Deep creases wrinkle across his forehead, and I know what he’s saying. He’s saying that seeing Parker will only make it harder.
“And on Monday they’re transferring him to another humane society an hour from here and . . .” I try to say and he won’t have my shoulder and I won’t have his and I know you said no but I think we should adopt him anyway, but I think if I keep talking I’ll start crying, so I stop.
Now it’s my turn to wait and watch as Dad rubs the folds on his forehead and sighs deep out of his nose.
“I wish you’d told me” is all he says.
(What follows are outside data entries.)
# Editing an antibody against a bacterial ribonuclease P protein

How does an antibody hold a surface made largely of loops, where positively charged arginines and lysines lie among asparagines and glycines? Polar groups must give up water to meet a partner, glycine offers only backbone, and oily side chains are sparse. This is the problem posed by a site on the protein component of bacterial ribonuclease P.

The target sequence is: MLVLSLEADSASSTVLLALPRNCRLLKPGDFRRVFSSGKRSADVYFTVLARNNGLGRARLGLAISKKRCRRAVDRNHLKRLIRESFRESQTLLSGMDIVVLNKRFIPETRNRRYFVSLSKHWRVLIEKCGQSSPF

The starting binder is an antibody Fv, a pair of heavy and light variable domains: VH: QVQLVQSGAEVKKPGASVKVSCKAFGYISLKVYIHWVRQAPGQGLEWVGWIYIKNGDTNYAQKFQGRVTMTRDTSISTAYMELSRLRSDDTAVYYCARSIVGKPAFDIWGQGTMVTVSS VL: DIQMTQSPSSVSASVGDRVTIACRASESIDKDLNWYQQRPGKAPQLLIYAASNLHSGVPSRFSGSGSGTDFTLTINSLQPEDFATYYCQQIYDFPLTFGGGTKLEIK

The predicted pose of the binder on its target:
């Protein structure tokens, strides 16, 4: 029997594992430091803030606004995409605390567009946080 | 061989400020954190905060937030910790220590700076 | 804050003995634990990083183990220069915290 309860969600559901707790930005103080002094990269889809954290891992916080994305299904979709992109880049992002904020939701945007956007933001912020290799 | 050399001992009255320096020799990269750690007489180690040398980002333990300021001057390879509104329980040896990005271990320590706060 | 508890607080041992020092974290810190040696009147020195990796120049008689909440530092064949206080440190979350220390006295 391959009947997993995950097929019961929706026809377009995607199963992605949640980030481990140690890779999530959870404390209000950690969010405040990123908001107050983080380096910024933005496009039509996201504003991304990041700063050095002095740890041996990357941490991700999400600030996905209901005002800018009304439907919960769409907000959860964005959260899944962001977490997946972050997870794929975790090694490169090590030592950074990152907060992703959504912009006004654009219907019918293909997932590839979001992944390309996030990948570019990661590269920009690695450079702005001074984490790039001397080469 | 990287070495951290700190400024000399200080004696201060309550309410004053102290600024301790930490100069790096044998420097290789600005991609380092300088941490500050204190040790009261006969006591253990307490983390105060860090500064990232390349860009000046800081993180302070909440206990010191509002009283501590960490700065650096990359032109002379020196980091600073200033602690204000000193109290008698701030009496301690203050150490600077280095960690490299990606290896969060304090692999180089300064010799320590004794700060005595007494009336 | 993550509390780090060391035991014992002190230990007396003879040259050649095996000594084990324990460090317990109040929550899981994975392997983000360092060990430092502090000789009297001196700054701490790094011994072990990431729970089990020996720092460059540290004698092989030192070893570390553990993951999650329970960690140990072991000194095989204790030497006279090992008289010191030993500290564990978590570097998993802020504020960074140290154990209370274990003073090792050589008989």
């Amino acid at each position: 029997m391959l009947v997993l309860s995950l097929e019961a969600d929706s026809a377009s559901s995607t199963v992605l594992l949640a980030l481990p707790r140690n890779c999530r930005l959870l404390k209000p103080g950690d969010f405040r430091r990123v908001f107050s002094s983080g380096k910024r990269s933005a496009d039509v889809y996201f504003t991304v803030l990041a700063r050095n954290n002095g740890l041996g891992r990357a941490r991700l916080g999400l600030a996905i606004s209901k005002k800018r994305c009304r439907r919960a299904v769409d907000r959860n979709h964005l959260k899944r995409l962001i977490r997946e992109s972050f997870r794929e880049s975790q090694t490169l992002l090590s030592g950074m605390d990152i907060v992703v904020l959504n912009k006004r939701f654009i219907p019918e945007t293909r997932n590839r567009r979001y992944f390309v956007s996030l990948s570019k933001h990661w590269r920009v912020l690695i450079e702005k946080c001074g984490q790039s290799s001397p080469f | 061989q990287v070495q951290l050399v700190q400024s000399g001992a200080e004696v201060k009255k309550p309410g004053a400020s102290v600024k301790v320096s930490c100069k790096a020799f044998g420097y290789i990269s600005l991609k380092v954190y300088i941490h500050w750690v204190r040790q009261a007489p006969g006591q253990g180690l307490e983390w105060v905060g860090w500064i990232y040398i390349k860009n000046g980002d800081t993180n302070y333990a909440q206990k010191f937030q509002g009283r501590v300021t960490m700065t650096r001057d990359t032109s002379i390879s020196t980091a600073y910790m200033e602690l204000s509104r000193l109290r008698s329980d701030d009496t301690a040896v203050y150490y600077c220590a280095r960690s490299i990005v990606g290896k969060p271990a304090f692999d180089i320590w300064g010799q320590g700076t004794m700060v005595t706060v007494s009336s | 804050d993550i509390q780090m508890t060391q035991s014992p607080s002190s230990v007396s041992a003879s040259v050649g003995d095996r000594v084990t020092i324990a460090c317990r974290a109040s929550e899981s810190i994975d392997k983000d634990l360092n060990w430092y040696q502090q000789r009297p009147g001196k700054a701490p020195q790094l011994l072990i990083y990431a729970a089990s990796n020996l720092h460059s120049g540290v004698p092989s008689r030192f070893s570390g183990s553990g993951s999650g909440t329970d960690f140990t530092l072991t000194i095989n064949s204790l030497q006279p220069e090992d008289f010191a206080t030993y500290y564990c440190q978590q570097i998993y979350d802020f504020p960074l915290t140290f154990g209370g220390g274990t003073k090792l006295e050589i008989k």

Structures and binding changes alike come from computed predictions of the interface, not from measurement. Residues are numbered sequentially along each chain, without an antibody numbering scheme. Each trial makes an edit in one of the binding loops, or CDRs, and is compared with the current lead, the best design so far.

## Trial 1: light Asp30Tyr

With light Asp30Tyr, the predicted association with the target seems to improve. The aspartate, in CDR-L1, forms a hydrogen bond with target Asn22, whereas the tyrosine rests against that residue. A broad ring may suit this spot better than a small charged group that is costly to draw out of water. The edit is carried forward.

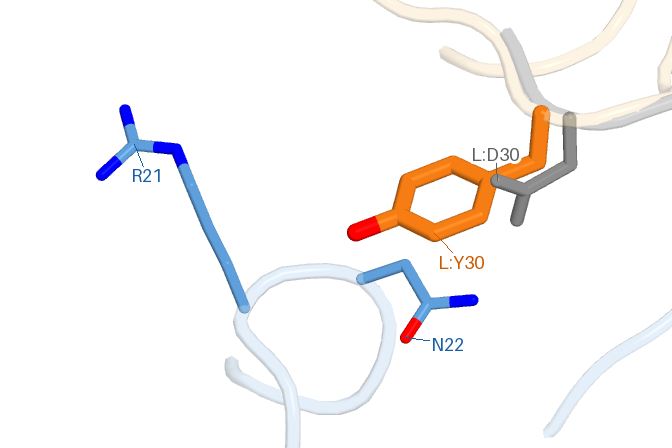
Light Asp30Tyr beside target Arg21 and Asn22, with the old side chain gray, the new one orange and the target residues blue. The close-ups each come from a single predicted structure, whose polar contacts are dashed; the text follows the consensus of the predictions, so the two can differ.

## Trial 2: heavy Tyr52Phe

Then he takes a big breath and adds, “About all of it.”
And even if I could think of what to say next, and say it without crying, I would be cut off by the static blast on Dad’s radio. Long strings of numbers and letters and codes and things I don’t understand crackle through, and Dad holds up his finger—shhhh—and presses his ear toward his radio.
Sam moves fast, opening the big garage doors and calling out the engine numbers. Dad shoos The 7 out the door. They all move quick and shout, “Bye,” as the big door slams behind them. Then he sounds the alarm and I hear it scream through Northfield, sing down Division Street, and echo off the brick buildings.
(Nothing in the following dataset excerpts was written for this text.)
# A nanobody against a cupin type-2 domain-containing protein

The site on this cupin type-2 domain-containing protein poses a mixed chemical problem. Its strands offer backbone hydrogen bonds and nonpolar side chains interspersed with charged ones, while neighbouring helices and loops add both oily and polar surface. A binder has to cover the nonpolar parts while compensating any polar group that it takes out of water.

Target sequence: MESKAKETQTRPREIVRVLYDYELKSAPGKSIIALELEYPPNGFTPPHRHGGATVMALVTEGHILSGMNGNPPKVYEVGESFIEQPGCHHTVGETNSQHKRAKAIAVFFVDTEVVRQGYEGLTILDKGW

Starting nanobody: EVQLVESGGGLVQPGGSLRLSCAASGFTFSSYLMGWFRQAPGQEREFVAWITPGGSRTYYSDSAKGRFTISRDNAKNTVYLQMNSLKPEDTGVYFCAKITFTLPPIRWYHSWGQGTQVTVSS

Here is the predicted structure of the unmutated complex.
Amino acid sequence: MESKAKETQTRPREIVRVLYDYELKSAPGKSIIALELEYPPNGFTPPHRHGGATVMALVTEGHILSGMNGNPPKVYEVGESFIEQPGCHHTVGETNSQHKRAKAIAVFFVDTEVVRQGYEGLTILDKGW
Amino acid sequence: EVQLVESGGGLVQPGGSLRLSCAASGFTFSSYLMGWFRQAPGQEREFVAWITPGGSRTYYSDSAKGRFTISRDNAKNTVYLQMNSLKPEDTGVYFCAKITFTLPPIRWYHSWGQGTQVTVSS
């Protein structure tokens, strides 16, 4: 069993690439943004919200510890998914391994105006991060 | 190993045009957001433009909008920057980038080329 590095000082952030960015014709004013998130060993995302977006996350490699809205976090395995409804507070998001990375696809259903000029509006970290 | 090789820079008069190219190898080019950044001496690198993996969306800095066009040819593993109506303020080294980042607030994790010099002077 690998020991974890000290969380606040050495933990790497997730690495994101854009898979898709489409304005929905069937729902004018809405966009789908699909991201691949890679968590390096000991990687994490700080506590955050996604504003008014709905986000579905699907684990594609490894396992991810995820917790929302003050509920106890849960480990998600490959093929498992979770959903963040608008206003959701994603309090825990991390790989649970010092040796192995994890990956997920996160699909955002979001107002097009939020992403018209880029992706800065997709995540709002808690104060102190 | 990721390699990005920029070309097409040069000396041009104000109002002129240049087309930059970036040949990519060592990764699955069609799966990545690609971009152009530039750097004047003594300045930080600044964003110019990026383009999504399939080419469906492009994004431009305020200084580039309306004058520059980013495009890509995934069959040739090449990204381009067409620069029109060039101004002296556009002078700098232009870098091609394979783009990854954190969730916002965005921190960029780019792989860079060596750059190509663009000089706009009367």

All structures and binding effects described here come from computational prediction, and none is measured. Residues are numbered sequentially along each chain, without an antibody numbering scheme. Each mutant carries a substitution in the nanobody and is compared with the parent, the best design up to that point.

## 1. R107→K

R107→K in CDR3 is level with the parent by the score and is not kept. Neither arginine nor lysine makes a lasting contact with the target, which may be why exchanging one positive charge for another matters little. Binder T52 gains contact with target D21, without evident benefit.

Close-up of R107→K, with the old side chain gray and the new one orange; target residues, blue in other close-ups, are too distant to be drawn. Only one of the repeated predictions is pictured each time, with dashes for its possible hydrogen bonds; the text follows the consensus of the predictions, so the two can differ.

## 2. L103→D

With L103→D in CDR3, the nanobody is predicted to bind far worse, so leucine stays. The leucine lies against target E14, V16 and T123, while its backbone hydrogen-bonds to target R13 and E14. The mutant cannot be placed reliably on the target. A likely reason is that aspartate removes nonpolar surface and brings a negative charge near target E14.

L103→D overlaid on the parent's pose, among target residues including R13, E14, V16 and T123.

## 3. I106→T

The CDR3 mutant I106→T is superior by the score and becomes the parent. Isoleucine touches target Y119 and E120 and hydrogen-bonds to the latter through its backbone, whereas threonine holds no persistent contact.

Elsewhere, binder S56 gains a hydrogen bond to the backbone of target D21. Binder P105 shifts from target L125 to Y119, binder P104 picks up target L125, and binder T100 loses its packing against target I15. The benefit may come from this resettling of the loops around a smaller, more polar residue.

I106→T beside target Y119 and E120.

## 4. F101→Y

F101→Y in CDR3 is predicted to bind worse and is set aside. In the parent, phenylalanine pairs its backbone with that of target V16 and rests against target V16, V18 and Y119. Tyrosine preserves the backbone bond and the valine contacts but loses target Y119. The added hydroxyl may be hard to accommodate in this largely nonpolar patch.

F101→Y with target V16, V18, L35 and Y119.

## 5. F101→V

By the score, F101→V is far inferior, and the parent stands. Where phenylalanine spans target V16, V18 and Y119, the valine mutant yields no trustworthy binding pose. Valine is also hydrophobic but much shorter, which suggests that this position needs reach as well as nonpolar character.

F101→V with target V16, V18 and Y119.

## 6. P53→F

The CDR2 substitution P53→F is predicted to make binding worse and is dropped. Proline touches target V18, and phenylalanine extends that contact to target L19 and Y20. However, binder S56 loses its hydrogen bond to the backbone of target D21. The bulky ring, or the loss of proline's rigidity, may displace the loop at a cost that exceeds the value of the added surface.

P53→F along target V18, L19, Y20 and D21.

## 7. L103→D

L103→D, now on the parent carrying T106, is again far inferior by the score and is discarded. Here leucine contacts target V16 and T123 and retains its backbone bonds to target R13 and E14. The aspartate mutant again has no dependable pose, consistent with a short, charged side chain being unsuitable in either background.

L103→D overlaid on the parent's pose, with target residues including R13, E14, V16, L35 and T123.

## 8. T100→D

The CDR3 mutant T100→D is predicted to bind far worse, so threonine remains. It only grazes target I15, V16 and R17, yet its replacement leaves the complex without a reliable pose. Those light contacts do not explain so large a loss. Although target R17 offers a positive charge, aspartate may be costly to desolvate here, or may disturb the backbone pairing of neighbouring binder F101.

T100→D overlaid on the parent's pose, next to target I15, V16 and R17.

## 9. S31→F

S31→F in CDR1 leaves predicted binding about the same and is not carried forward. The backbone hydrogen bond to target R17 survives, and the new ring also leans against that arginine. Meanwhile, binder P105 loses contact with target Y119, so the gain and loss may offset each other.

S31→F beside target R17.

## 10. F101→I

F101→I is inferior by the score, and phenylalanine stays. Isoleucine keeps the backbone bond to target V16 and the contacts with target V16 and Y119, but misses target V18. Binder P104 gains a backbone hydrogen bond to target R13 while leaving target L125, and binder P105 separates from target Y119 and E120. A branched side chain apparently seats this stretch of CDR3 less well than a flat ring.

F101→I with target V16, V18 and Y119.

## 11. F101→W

I know the plan. The plan is that I throw my bag back over my shoulders, push open the big door, step over the spot where I was left eleven years ago, walk to Grandma’s apartment, and wait with her until we hear from Dad. But as soon as I step outside, I hear the static voice on the radio.
“212 Third Street.”
I know where that is because the humane society is 210 Third Street. And the voice crackles and spits and they sound the alarm again and I know this isn’t just a cat up a tree or a contained trash can flame from a scared kid. And I know what my dad says about fires. They spread fast.
The siren wails, warning the town and calling the EMTs and volunteers to help, and my dad calls out, “Go to Grandma’s!” and presses on the gas of the fire engine and whizzes past me, lights flashing.
I rub my great-grandpa Olson’s dog tags beneath my shirt and think about rubbing Parker’s fur behind his ears, and for the third time today, I run. I run right away from the plan and in the opposite direction of Grandma’s apartment, and I do what Dad told me never to do. I run right toward the fire.